▶ [Given records]:
+--

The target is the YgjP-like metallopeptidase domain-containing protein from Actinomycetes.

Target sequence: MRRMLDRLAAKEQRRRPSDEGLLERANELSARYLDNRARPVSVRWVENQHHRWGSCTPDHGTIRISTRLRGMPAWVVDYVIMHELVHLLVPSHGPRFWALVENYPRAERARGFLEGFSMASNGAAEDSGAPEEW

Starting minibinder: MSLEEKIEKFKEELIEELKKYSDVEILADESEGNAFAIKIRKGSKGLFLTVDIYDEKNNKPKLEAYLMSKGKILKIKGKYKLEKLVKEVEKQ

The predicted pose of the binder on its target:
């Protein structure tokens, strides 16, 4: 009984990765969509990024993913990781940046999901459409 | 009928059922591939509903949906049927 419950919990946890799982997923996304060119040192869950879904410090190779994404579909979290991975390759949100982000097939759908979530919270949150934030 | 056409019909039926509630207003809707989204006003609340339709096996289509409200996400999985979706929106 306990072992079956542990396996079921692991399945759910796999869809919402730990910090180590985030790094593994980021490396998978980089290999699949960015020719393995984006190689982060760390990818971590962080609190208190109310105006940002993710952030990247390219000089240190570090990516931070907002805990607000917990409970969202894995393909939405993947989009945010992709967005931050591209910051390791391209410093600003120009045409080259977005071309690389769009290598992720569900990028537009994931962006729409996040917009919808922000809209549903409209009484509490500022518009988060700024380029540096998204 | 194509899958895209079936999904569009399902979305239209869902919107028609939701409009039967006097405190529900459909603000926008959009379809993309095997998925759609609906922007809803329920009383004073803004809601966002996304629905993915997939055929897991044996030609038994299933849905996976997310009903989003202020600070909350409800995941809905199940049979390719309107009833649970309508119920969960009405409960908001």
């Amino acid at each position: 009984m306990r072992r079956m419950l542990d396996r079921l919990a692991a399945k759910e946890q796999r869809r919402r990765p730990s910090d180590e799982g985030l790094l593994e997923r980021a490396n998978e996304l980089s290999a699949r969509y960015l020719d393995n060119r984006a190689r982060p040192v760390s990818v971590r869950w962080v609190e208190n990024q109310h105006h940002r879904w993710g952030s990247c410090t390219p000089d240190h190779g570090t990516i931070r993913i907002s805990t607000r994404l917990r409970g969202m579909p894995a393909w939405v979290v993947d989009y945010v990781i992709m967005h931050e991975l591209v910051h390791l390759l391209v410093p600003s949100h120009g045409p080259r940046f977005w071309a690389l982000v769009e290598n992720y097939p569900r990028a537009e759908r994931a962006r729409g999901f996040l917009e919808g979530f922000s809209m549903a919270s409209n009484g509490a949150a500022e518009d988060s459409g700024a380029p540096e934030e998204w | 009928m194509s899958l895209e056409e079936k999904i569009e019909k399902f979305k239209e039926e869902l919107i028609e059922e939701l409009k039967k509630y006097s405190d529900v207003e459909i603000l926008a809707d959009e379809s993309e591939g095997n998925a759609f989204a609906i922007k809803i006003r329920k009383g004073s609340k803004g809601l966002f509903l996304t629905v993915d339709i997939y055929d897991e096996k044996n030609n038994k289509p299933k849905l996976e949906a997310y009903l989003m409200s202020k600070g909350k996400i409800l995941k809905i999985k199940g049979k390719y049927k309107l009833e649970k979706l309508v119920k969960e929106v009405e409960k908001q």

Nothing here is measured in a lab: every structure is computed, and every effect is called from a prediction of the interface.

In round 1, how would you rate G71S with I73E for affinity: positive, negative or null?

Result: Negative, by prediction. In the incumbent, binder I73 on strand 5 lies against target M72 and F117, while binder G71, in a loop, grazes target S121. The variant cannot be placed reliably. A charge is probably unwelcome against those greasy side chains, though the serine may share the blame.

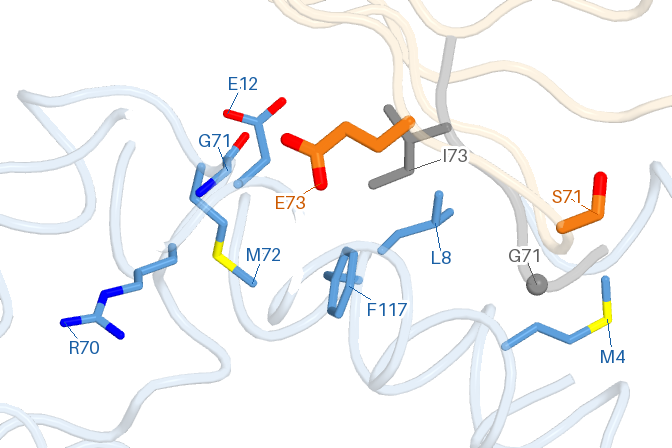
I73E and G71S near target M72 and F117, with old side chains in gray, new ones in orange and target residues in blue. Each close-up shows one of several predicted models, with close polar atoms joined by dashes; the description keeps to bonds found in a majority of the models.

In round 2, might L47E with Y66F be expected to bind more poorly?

+--

▶ [Task statement]:
Without the pictures, give back every record precisely as shown.

▶ [Solution below]:
The target is the YgjP-like metallopeptidase domain-containing protein from Actinomycetes.

Target sequence: MRRMLDRLAAKEQRRRPSDEGLLERANELSARYLDNRARPVSVRWVENQHHRWGSCTPDHGTIRISTRLRGMPAWVVDYVIMHELVHLLVPSHGPRFWALVENYPRAERARGFLEGFSMASNGAAEDSGAPEEW

Starting minibinder: MSLEEKIEKFKEELIEELKKYSDVEILADESEGNAFAIKIRKGSKGLFLTVDIYDEKNNKPKLEAYLMSKGKILKIKGKYKLEKLVKEVEKQ

The predicted pose of the binder on its target:
């Protein structure tokens, strides 16, 4: 009984990765969509990024993913990781940046999901459409 | 009928059922591939509903949906049927 419950919990946890799982997923996304060119040192869950879904410090190779994404579909979290991975390759949100982000097939759908979530919270949150934030 | 056409019909039926509630207003809707989204006003609340339709096996289509409200996400999985979706929106 306990072992079956542990396996079921692991399945759910796999869809919402730990910090180590985030790094593994980021490396998978980089290999699949960015020719393995984006190689982060760390990818971590962080609190208190109310105006940002993710952030990247390219000089240190570090990516931070907002805990607000917990409970969202894995393909939405993947989009945010992709967005931050591209910051390791391209410093600003120009045409080259977005071309690389769009290598992720569900990028537009994931962006729409996040917009919808922000809209549903409209009484509490500022518009988060700024380029540096998204 | 194509899958895209079936999904569009399902979305239209869902919107028609939701409009039967006097405190529900459909603000926008959009379809993309095997998925759609609906922007809803329920009383004073803004809601966002996304629905993915997939055929897991044996030609038994299933849905996976997310009903989003202020600070909350409800995941809905199940049979390719309107009833649970309508119920969960009405409960908001």
């Amino acid at each position: 009984m306990r072992r079956m419950l542990d396996r079921l919990a692991a399945k759910e946890q796999r869809r919402r990765p730990s910090d180590e799982g985030l790094l593994e997923r980021a490396n998978e996304l980089s290999a699949r969509y960015l020719d393995n060119r984006a190689r982060p040192v760390s990818v971590r869950w962080v609190e208190n990024q109310h105006h940002r879904w993710g952030s990247c410090t390219p000089d240190h190779g570090t990516i931070r993913i907002s805990t607000r994404l917990r409970g969202m579909p894995a393909w939405v979290v993947d989009y945010v990781i992709m967005h931050e991975l591209v910051h390791l390759l391209v410093p600003s949100h120009g045409p080259r940046f977005w071309a690389l982000v769009e290598n992720y097939p569900r990028a537009e759908r994931a962006r729409g999901f996040l917009e919808g979530f922000s809209m549903a919270s409209n009484g509490a949150a500022e518009d988060s459409g700024a380029p540096e934030e998204w | 009928m194509s899958l895209e056409e079936k999904i569009e019909k399902f979305k239209e039926e869902l919107i028609e059922e939701l409009k039967k509630y006097s405190d529900v207003e459909i603000l926008a809707d959009e379809s993309e591939g095997n998925a759609f989204a609906i922007k809803i006003r329920k009383g004073s609340k803004g809601l966002f509903l996304t629905v993915d339709i997939y055929d897991e096996k044996n030609n038994k289509p299933k849905l996976e949906a997310y009903l989003m409200s202020k600070g909350k996400i409800l995941k809905i999985k199940g049979k390719y049927k309107l009833e649970k979706l309508v119920k969960e929106v009405e409960k908001q």

Nothing here is measured in a lab: every structure is computed, and every effect is called from a prediction of the interface.

In round 1, how would you rate G71S with I73E for affinity: positive, negative or null?

Result: Negative, by prediction. In the incumbent, binder I73 on strand 5 lies against target M72 and F117, while binder G71, in a loop, grazes target S121. The variant cannot be placed reliably. A charge is probably unwelcome against those greasy side chains, though the serine may share the blame.

I73E and G71S near target M72 and F117, with old side chains in gray, new ones in orange and target residues in blue. Each close-up shows one of several predicted models, with close polar atoms joined by dashes; the description keeps to bonds found in a majority of the models.

In round 2, might L47E with Y66F be expected to bind more poorly?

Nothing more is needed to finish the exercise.